Frankreich, aber auch Grossbritannien, hatten durch ihre Aussenminister vor dem Treffen kritisiert, das Bündnis tue "nicht genug" gegen die Gaddafi-Truppen und müssen den Kampf "intensivieren".
"Wir haben gehandelt, um die Bevölkerung zu schützen, um ihr Recht auf Freiheit zu wahren und um Libyen daran zu hindern, zu einem gescheiterten Staat zu werden", sagte Rasmussen. Seit die Nato vor zwei Wochen die Führung der Militäraktion übernommen habe, hätten Kampfbomber mehr als 900 Kampfeinsätze geflogen. "Wir halten ein hohes Einsatztempo aufrecht und passen unser Handeln täglich an sich rasch verändernde Umstände an."

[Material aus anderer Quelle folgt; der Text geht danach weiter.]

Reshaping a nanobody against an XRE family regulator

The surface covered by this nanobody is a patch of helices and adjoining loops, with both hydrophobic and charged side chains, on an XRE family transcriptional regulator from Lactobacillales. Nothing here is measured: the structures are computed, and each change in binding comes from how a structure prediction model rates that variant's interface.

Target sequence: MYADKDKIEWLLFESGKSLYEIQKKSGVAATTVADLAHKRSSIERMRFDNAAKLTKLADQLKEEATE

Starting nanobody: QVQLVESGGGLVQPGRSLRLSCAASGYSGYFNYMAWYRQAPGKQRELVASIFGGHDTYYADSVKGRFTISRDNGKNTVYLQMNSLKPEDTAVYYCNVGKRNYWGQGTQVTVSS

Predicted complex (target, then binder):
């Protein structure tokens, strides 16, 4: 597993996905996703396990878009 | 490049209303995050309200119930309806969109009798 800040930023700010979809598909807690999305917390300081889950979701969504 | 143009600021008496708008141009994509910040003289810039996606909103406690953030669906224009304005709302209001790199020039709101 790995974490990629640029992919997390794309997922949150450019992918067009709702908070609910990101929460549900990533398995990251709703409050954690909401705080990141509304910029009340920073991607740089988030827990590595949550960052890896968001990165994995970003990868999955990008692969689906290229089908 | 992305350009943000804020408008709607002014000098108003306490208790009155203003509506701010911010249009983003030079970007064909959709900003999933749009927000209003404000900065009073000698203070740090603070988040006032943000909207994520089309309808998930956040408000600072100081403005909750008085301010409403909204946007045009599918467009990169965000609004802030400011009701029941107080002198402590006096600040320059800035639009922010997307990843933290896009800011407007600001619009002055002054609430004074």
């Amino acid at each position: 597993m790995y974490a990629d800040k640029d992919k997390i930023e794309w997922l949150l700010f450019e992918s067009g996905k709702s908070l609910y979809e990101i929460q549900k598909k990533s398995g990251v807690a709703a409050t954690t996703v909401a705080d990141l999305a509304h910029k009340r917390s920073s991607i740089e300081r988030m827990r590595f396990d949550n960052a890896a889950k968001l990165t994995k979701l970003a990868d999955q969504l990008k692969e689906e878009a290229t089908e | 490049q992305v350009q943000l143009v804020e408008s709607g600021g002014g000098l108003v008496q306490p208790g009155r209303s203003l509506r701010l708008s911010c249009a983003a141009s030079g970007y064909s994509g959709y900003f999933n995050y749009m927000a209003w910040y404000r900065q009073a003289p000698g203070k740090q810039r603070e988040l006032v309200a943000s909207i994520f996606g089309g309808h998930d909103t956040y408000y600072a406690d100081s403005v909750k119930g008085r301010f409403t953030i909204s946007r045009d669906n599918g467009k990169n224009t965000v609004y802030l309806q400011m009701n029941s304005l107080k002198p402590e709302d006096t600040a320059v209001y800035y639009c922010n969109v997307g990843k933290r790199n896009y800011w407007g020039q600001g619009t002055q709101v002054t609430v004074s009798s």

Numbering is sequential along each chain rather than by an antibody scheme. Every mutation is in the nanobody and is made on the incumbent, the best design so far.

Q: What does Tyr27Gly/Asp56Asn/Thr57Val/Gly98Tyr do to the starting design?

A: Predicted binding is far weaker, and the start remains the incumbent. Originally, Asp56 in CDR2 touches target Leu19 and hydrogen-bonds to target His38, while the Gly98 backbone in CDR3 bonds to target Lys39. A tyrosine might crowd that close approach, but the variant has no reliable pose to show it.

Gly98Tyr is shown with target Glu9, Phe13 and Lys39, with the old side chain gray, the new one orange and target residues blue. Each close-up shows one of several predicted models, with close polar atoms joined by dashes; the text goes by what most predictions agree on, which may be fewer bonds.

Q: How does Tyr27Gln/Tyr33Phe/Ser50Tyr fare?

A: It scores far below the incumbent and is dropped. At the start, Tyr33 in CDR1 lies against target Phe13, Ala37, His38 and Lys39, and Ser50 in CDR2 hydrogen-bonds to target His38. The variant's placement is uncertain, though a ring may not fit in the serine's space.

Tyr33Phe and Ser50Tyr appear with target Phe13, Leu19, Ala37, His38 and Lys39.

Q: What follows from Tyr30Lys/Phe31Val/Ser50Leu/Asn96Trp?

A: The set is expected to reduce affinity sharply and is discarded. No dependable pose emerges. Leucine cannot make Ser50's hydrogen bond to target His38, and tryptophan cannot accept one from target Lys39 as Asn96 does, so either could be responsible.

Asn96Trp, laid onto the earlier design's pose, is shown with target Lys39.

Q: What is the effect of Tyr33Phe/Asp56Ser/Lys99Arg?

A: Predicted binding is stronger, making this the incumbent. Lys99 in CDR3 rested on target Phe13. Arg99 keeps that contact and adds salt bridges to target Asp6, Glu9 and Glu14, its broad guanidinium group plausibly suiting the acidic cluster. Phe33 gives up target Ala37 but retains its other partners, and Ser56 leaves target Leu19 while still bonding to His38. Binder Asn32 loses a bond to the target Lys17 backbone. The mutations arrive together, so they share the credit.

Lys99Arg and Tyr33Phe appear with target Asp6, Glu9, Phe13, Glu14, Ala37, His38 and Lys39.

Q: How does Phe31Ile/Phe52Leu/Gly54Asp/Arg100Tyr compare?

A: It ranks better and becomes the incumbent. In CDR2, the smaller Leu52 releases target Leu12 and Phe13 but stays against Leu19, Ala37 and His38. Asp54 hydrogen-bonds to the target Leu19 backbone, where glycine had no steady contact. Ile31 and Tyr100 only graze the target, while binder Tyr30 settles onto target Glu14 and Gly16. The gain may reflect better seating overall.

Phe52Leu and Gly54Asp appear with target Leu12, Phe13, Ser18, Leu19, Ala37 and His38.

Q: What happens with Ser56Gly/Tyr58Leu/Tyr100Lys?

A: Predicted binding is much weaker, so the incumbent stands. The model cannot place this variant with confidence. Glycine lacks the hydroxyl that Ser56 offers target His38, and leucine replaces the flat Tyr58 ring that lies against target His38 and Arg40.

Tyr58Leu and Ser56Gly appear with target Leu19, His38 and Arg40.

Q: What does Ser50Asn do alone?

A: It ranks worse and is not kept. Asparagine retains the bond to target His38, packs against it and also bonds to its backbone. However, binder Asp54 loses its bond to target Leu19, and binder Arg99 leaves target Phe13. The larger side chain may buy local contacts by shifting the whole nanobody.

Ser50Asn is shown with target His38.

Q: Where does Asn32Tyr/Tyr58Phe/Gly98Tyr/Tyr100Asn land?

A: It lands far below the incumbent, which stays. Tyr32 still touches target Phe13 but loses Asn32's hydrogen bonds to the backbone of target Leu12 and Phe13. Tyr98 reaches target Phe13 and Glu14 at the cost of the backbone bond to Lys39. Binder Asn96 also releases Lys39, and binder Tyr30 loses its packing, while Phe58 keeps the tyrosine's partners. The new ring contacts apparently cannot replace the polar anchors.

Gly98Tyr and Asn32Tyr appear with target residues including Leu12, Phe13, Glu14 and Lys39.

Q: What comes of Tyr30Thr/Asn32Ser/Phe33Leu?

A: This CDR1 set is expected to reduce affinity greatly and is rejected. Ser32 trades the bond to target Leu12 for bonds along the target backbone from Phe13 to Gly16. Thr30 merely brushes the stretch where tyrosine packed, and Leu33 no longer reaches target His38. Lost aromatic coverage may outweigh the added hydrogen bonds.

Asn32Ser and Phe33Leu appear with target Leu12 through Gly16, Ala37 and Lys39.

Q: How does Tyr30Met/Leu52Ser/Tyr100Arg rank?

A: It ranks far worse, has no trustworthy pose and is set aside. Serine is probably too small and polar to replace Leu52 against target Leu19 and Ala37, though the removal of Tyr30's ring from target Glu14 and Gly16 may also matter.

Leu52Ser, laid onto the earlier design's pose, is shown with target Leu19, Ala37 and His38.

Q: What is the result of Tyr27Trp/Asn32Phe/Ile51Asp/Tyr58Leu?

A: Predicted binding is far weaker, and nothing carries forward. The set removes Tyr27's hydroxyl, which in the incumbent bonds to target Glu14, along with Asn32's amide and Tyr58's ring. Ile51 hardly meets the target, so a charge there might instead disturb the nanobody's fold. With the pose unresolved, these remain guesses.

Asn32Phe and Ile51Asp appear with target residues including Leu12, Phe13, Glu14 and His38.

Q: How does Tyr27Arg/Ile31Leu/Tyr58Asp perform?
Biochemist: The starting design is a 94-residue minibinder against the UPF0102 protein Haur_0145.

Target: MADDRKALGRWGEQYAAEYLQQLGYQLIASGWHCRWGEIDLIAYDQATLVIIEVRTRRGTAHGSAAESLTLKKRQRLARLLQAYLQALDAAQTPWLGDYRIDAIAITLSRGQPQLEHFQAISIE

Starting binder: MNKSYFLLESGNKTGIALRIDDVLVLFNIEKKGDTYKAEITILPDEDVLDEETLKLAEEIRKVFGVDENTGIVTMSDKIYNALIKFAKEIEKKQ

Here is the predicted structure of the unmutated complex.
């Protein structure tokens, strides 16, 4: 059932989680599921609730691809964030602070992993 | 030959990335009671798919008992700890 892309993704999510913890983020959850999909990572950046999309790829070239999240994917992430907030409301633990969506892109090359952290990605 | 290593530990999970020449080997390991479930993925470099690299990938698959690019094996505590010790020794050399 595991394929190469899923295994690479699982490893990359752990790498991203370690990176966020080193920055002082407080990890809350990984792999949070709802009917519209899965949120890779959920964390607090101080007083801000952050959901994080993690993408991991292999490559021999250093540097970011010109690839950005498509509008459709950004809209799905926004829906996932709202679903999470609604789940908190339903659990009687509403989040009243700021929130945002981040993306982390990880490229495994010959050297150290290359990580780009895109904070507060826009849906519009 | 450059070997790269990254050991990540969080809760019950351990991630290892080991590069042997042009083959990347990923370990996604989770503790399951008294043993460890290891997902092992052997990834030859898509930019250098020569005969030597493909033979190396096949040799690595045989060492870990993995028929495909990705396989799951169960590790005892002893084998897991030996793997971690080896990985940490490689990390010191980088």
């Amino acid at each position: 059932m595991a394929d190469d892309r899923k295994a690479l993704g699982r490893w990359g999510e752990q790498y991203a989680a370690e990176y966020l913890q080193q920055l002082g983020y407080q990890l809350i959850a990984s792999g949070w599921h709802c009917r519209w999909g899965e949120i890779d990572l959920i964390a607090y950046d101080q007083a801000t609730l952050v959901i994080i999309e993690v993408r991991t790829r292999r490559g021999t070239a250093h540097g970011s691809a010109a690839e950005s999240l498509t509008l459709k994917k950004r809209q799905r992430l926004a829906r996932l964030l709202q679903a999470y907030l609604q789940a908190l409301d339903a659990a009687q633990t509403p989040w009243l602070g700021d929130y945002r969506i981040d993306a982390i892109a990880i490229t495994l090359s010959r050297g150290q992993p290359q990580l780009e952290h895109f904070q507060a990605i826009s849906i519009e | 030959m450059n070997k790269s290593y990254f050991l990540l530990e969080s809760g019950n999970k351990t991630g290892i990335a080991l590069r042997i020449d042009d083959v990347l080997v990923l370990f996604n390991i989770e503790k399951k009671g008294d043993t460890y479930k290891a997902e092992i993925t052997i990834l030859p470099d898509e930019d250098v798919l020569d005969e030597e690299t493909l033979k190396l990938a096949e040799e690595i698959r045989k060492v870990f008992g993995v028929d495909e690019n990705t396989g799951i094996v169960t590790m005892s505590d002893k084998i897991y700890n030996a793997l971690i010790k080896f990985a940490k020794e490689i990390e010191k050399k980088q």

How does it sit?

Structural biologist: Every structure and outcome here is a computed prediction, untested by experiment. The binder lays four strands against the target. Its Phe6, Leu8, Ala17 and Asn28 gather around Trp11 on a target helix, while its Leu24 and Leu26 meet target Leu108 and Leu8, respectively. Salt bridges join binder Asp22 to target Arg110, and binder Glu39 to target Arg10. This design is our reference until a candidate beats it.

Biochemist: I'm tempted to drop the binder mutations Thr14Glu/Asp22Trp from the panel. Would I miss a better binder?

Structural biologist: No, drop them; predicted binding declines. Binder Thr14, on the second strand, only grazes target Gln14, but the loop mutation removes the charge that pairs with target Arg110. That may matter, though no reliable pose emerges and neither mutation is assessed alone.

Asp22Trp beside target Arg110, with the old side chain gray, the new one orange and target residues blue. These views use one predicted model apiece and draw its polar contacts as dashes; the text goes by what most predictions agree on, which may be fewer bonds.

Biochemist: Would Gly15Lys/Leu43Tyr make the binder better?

"Letztlich kann militärische Macht alleine nicht die Lösung der Krise bieten", sagte der Generalsekretär. "Es ist Sache der libyschen Bevölkerung, über ihre Zukunft zu entscheiden. Und es ist Sache der internationalen Gemeinschaft und der Libyen-Kontaktgruppe, eine politische Lösung zu fördern." Die Nato werde "weiterhin ihre Rolle als Teil der Anstrengung der internationalen Gemeinschaft spielen - so lange, wie das libysche Regime die Angriffe auf die eigene Bevölkerung fortsetzt".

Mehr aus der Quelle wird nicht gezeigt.